The list of potentially obstructive matters in the written report – as in his answers to the repeated questions at the hearing – refer to President Trump wishing to make the investigation go away. Wishing to stop the Democrat-filled team trying to pin crimes on him, which he did not commit; a matter with which the report on collusion agrees. Wishing that his ‘people’ could do something to stop what he has always called the witchhunt.

Wishing that a prosecutor stop harassing you and your team, your family and your country when you are certain that you are innocent of the crime alleged against you (colluding with the Russians to fix the election in his favour) is not obstruction of justice, as Jim Jordan (R, Ohio) pointed out. The always jacket-less Representative was fired up about it, too.

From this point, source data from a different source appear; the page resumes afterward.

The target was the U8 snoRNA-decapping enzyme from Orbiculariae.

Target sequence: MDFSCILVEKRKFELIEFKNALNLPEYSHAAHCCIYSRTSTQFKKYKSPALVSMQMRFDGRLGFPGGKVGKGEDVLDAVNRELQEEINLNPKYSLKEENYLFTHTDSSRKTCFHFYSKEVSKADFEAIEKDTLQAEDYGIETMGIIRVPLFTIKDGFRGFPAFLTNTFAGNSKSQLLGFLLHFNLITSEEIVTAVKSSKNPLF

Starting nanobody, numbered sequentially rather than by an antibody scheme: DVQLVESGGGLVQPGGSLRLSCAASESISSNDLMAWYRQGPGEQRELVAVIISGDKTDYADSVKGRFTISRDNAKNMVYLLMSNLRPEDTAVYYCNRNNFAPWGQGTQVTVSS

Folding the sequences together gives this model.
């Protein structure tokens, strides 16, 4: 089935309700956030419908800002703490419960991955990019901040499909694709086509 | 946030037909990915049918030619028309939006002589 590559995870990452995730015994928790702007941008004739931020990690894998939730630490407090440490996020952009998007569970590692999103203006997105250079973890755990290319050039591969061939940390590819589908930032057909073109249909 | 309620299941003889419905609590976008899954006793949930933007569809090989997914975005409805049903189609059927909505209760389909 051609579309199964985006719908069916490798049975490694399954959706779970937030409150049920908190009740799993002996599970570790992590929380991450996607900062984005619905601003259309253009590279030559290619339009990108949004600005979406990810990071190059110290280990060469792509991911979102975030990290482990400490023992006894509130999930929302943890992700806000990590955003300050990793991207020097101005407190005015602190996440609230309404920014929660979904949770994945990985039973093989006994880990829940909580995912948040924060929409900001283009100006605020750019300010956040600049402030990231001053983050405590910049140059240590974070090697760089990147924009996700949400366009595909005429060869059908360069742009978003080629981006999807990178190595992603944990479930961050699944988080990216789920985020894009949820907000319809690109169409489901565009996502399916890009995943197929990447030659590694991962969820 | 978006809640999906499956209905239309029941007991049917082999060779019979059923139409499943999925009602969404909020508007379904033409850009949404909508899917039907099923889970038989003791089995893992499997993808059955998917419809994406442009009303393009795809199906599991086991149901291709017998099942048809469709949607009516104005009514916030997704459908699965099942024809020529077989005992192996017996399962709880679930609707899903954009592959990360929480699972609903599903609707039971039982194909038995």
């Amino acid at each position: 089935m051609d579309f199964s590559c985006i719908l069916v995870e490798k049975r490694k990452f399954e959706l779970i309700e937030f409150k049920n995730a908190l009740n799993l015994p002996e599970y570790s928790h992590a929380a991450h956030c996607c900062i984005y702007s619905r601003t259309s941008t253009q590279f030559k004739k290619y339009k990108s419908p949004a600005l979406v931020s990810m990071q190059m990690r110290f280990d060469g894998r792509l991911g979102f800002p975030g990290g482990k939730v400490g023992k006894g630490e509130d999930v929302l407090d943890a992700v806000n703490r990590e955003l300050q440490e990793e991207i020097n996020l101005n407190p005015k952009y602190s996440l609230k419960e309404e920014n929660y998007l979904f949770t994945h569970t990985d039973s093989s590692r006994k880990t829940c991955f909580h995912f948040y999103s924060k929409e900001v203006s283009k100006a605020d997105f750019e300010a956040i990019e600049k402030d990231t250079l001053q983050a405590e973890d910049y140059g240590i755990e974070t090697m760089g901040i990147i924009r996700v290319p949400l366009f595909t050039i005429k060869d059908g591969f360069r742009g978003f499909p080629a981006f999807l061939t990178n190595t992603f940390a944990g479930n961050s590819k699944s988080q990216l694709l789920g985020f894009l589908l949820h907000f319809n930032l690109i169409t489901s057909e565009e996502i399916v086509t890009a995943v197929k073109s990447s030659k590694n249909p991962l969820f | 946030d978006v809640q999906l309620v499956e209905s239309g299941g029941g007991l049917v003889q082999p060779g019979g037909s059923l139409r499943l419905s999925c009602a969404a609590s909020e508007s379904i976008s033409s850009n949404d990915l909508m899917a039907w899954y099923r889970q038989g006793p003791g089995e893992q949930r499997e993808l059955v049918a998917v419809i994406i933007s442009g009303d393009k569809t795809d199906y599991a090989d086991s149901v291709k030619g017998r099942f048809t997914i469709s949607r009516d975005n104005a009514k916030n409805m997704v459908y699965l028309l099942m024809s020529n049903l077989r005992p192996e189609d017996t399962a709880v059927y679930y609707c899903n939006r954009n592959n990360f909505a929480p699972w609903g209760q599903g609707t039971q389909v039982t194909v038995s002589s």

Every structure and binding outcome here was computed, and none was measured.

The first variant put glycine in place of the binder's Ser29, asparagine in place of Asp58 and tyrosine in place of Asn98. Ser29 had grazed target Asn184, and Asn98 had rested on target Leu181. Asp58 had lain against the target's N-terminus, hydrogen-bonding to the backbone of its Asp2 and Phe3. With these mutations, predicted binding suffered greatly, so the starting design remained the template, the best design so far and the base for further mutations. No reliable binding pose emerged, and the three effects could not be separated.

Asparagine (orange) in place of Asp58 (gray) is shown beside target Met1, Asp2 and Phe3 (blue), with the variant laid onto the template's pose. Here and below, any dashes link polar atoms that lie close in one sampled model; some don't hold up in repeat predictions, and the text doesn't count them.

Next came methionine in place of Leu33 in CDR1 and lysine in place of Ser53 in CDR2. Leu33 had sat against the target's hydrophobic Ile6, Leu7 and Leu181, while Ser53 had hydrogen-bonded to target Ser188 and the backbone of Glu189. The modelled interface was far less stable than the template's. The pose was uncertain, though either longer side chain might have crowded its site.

Most potently, perhaps, some of the Republican members focused on Mueller’s report where it states that it does not exonerate Trump of obstruction of justice; referring to legal principals and prosecutorial rules, the Republicans (all within their allocated five minutes each) argued that this was a grave error at law, reversing the onus of proof. One of the members (a former prosecutor, armed with volumes of legal references) also argued that none of the four sections of the penal code, which were quoted in the report as authorities, were in fact applicable. And, he pointed out, nowhere in legal references can be found any such finding.

Mueller was often unfamiliar with his own report. He even contradicted his report on the matter of ‘collusion’ and ‘conspiracy’ being colloquially synonymous (even though legally different). He frequently answered questions by referring the questioner to his report.

It emerged that the report was really the compilation of his team. There was not one person who oversaw the entire report. Of the over 500 interviews conducted, he admitted to having attended “very few”. He would not answer questions about why there was no mention of some of the key players involved in the instigation of the investigation, such as the infamous political research company Fusion GPS and its owner Glenn R. Simpson, nor of the former UK spy Christopher Steele who compiled the fateful ‘dossier’ of dirt that was the excuse for the warrants to investigate the Trump team. Indeed, astonishingly, Mueller was ‘not aware’ of Fusion GPS, at the centre of the whole collusion accusation.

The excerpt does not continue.